• _TASK DETAILS_
No pictures are to be included when the entries below are reproduced exactly.

+ + + + +

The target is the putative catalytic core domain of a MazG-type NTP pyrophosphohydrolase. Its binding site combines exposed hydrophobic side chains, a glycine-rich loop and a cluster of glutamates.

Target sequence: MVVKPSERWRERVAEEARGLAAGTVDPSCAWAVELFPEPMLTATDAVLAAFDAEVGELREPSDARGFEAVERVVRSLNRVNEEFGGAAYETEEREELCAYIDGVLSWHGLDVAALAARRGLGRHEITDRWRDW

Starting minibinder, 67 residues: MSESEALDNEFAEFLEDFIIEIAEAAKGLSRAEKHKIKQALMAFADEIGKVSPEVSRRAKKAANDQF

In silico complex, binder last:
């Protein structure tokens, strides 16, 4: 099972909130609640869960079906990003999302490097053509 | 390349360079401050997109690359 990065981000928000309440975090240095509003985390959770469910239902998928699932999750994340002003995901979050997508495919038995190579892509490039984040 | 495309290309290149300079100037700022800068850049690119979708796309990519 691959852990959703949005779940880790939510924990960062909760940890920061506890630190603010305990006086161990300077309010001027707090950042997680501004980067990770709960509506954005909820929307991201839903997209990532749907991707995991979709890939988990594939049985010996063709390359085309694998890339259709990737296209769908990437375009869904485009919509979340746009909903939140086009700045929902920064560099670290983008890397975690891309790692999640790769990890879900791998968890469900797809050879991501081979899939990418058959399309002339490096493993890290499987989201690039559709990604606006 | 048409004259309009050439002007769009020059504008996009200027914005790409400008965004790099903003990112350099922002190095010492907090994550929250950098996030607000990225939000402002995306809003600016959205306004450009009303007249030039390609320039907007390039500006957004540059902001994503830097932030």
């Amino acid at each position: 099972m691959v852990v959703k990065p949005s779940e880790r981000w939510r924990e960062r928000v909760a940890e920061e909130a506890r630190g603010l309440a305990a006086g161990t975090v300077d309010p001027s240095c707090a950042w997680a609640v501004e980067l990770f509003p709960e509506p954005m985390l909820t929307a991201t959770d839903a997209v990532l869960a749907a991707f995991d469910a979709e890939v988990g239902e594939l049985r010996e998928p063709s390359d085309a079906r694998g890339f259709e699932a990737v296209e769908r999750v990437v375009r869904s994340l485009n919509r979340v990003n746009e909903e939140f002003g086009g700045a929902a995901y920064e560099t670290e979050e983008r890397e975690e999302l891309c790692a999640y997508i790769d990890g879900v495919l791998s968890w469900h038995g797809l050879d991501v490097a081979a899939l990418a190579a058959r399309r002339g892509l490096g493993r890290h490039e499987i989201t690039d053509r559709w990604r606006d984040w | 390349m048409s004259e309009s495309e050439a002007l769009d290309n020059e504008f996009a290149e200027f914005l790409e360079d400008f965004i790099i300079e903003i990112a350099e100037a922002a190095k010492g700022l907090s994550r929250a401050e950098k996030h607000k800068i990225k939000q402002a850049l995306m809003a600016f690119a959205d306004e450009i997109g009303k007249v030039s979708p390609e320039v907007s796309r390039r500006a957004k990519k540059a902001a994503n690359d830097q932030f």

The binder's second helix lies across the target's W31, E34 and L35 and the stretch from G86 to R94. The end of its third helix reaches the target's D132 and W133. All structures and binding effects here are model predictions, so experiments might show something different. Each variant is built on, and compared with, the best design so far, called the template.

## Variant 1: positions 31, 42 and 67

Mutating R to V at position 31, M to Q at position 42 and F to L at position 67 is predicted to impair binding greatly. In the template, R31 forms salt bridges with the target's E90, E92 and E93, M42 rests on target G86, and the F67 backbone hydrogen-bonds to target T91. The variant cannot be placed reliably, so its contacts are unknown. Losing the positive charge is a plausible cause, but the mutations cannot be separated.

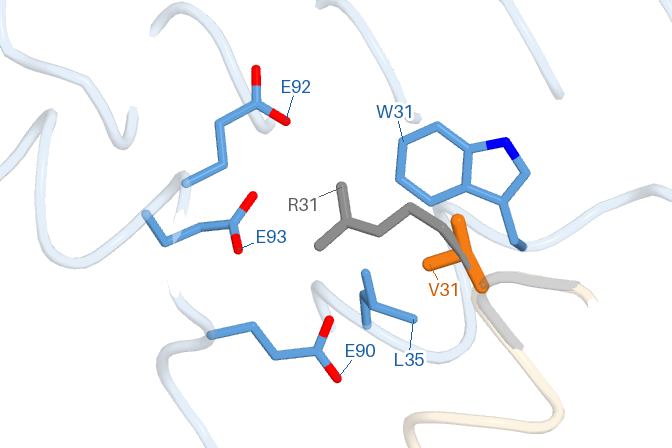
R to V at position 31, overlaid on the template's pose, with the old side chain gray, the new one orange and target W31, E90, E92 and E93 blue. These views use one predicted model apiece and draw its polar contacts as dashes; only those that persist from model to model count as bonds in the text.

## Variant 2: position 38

+ + + + +

• _OUTPUT FOR THIS TASK_
The target is the putative catalytic core domain of a MazG-type NTP pyrophosphohydrolase. Its binding site combines exposed hydrophobic side chains, a glycine-rich loop and a cluster of glutamates.

Target sequence: MVVKPSERWRERVAEEARGLAAGTVDPSCAWAVELFPEPMLTATDAVLAAFDAEVGELREPSDARGFEAVERVVRSLNRVNEEFGGAAYETEEREELCAYIDGVLSWHGLDVAALAARRGLGRHEITDRWRDW

Starting minibinder, 67 residues: MSESEALDNEFAEFLEDFIIEIAEAAKGLSRAEKHKIKQALMAFADEIGKVSPEVSRRAKKAANDQF

In silico complex, binder last:
């Protein structure tokens, strides 16, 4: 099972909130609640869960079906990003999302490097053509 | 390349360079401050997109690359 990065981000928000309440975090240095509003985390959770469910239902998928699932999750994340002003995901979050997508495919038995190579892509490039984040 | 495309290309290149300079100037700022800068850049690119979708796309990519 691959852990959703949005779940880790939510924990960062909760940890920061506890630190603010305990006086161990300077309010001027707090950042997680501004980067990770709960509506954005909820929307991201839903997209990532749907991707995991979709890939988990594939049985010996063709390359085309694998890339259709990737296209769908990437375009869904485009919509979340746009909903939140086009700045929902920064560099670290983008890397975690891309790692999640790769990890879900791998968890469900797809050879991501081979899939990418058959399309002339490096493993890290499987989201690039559709990604606006 | 048409004259309009050439002007769009020059504008996009200027914005790409400008965004790099903003990112350099922002190095010492907090994550929250950098996030607000990225939000402002995306809003600016959205306004450009009303007249030039390609320039907007390039500006957004540059902001994503830097932030």
């Amino acid at each position: 099972m691959v852990v959703k990065p949005s779940e880790r981000w939510r924990e960062r928000v909760a940890e920061e909130a506890r630190g603010l309440a305990a006086g161990t975090v300077d309010p001027s240095c707090a950042w997680a609640v501004e980067l990770f509003p709960e509506p954005m985390l909820t929307a991201t959770d839903a997209v990532l869960a749907a991707f995991d469910a979709e890939v988990g239902e594939l049985r010996e998928p063709s390359d085309a079906r694998g890339f259709e699932a990737v296209e769908r999750v990437v375009r869904s994340l485009n919509r979340v990003n746009e909903e939140f002003g086009g700045a929902a995901y920064e560099t670290e979050e983008r890397e975690e999302l891309c790692a999640y997508i790769d990890g879900v495919l791998s968890w469900h038995g797809l050879d991501v490097a081979a899939l990418a190579a058959r399309r002339g892509l490096g493993r890290h490039e499987i989201t690039d053509r559709w990604r606006d984040w | 390349m048409s004259e309009s495309e050439a002007l769009d290309n020059e504008f996009a290149e200027f914005l790409e360079d400008f965004i790099i300079e903003i990112a350099e100037a922002a190095k010492g700022l907090s994550r929250a401050e950098k996030h607000k800068i990225k939000q402002a850049l995306m809003a600016f690119a959205d306004e450009i997109g009303k007249v030039s979708p390609e320039v907007s796309r390039r500006a957004k990519k540059a902001a994503n690359d830097q932030f």

The binder's second helix lies across the target's W31, E34 and L35 and the stretch from G86 to R94. The end of its third helix reaches the target's D132 and W133. All structures and binding effects here are model predictions, so experiments might show something different. Each variant is built on, and compared with, the best design so far, called the template.

## Variant 1: positions 31, 42 and 67

Mutating R to V at position 31, M to Q at position 42 and F to L at position 67 is predicted to impair binding greatly. In the template, R31 forms salt bridges with the target's E90, E92 and E93, M42 rests on target G86, and the F67 backbone hydrogen-bonds to target T91. The variant cannot be placed reliably, so its contacts are unknown. Losing the positive charge is a plausible cause, but the mutations cannot be separated.

R to V at position 31, overlaid on the template's pose, with the old side chain gray, the new one orange and target W31, E90, E92 and E93 blue. These views use one predicted model apiece and draw its polar contacts as dashes; only those that persist from model to model count as bonds in the text.

## Variant 2: position 38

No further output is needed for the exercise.